1.2.4.2. Overgeneralization
It occurs when the learner creates a deviant structure on the basis of other
structures in the target language. It generally involves the creation of one deviant
structure in place of two target language structures. Consequently, students
automatically apply rules wherein they are not allowed to. For example:
She will cries aloud.
He can speaks English well.
In the examples, the learners overgeneralize that the simple present tense „s‟
ending is required by the third person singular.
1.2.4.3 Ignorance of rule restriction
17

This types of errors involves the application of rules to contexts where the
learner does not apply. Here the learner fails to observe the restrictions of existing
structures. For example:

He asked to me about my family. (Correct: He asked me about my family)
She told to me her big problem yesterday.(Correct: She told me her big
problem yesterday)
He showed to me his new cars. (Correct: She showed me his new cars)
In this case, they should reduce „to‟ in the sentence “He asked to me”
because he applied the same preposition to different verbs.
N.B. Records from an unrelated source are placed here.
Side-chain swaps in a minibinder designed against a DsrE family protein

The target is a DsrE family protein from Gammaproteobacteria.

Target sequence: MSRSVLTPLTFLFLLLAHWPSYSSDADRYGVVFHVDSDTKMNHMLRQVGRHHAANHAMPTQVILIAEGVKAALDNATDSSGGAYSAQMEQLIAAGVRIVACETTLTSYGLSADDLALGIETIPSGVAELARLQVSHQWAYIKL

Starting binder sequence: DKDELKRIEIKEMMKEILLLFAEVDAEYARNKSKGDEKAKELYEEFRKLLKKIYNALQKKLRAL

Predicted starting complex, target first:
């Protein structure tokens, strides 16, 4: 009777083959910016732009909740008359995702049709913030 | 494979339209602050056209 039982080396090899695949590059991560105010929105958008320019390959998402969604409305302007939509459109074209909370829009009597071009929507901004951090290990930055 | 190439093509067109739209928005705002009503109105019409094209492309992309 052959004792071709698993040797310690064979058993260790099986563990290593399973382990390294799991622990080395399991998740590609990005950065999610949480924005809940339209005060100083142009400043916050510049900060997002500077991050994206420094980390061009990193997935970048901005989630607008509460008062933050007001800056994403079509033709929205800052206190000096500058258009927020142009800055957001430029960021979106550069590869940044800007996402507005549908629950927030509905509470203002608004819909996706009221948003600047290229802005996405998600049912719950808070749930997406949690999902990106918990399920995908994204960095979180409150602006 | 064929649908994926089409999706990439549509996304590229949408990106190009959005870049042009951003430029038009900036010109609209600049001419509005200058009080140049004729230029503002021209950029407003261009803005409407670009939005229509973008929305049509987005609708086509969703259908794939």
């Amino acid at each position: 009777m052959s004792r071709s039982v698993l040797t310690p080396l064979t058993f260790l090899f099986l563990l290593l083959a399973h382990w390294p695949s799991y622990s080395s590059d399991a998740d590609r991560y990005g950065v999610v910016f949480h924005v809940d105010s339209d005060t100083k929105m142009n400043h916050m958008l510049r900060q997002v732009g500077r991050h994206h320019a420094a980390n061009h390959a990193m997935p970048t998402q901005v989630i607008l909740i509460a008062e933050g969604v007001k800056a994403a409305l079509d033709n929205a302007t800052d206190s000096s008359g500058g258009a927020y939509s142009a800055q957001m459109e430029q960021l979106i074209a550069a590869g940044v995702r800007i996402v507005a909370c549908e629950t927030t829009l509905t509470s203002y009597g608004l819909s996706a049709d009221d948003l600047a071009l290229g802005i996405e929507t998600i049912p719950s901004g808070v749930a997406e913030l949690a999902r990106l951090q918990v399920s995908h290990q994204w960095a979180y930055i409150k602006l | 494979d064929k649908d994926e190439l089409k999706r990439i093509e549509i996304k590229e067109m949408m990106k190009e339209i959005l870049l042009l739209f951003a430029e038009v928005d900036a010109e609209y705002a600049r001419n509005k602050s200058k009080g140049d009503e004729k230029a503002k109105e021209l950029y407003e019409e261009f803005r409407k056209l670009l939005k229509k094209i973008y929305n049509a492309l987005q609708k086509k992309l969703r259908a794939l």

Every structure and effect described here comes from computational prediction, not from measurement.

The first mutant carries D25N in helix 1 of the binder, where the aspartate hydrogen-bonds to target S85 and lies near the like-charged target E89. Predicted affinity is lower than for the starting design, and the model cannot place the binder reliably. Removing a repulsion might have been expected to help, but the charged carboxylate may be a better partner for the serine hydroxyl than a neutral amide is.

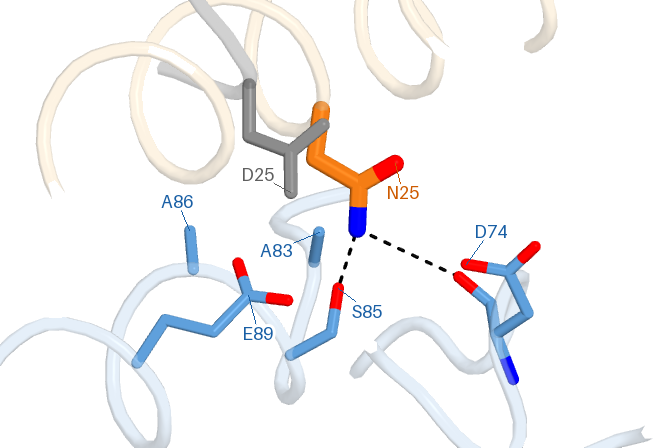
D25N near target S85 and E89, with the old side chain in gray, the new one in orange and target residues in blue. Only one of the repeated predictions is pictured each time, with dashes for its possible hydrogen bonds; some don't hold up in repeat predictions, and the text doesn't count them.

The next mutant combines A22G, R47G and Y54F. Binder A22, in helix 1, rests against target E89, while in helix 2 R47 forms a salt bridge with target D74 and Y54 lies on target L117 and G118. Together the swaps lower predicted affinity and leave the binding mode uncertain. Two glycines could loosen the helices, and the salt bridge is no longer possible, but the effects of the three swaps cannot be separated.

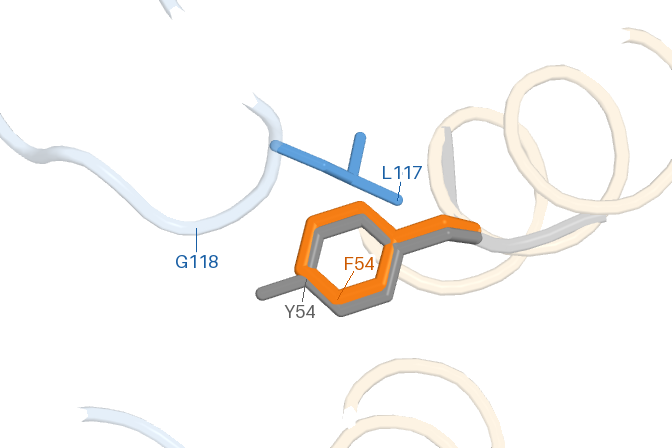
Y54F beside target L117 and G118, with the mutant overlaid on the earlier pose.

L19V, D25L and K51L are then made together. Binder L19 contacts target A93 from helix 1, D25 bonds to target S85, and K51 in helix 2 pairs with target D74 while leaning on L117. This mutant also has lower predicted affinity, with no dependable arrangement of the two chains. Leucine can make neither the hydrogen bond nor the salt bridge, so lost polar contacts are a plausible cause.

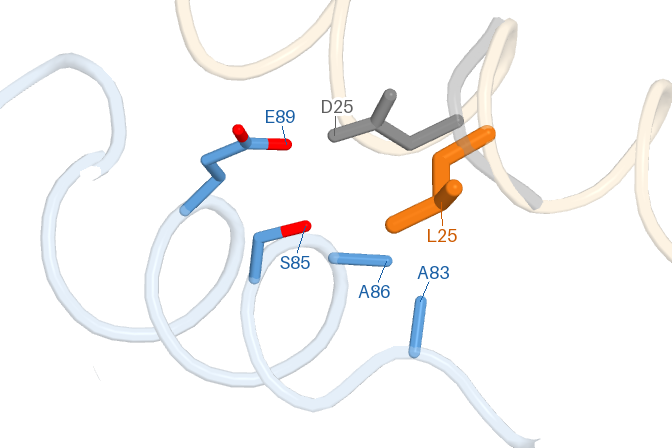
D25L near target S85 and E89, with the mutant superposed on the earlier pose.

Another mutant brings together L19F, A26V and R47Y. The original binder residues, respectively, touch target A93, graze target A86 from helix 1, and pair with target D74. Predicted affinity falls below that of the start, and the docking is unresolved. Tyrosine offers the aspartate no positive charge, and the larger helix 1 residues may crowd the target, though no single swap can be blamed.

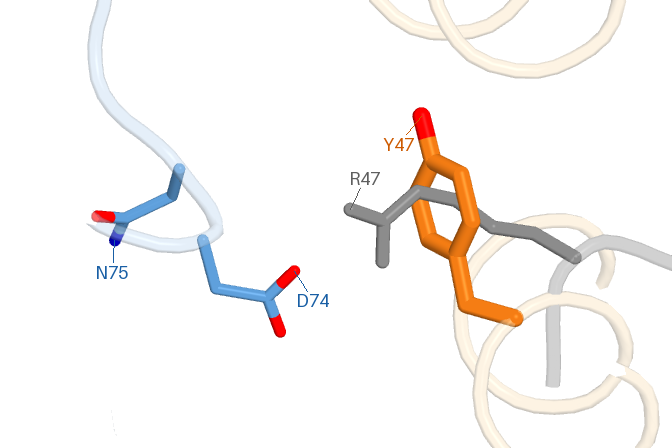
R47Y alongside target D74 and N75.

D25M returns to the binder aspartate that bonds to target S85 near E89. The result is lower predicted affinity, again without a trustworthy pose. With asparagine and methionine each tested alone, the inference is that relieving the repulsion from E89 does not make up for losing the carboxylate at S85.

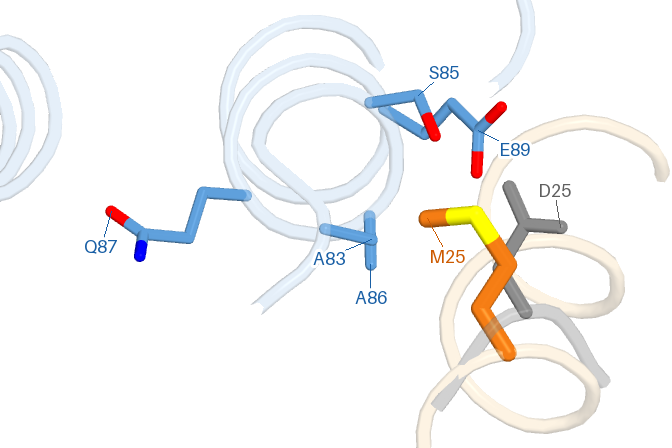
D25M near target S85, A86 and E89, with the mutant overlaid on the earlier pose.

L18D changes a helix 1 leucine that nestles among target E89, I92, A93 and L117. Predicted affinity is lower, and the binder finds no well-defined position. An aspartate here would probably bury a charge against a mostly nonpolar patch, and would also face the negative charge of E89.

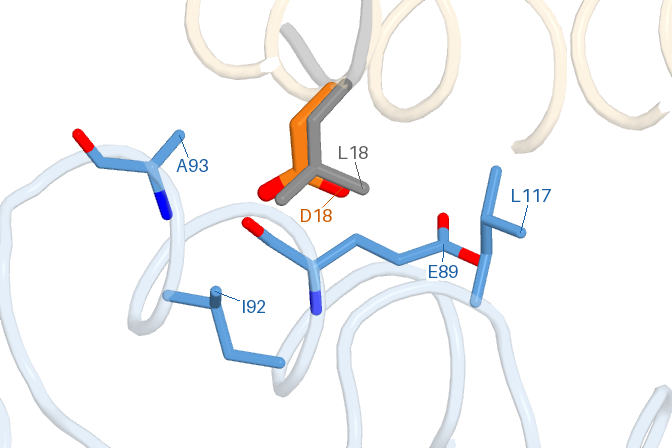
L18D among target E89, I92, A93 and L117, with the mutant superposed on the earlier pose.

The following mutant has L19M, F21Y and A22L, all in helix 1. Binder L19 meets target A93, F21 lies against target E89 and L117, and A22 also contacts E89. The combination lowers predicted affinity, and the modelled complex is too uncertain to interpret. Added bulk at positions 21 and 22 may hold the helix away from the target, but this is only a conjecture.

1.2.4.4 Incomplete application of rules
This kind of error is converse of overgeneralization and represents the degree
of development of the rule required to produce acceptable sentences. It involves a
failure to fully develop a structure. Thus learners of L2 English use declarative
word order in questions (for example, “You like to sing?”) in place of interrogative
word order (for example, “Do you like to sing?”). This type of intralingual error
corresponds to what is often referred to as an error of transitional competence
(Richards, 1971).
1.2.4.5 False concepts hypothesized
The last category of intralanguage error sometimes called semantic error is
false concepts hypothesized. It derives from incorrect comprehending of distinction
in the target language. These particular errors are the result of poor gradation of
teaching items. The form „was‟ for example, may be interpreted as the marker of the
past tense, as in “one day it was happened”.
1.2.5 Error Analysis in second language acquisition.
Errors are now viewed as natural and important part of learning process
because they can yield information about language. This positive attitude towards
errors is especially important in the wake of the Communicative Language Learning
and Teaching. Many researchers on errors in second language learning have been
done by several scholars like Corder (1967), Richard (1992), and Spelunker (1992).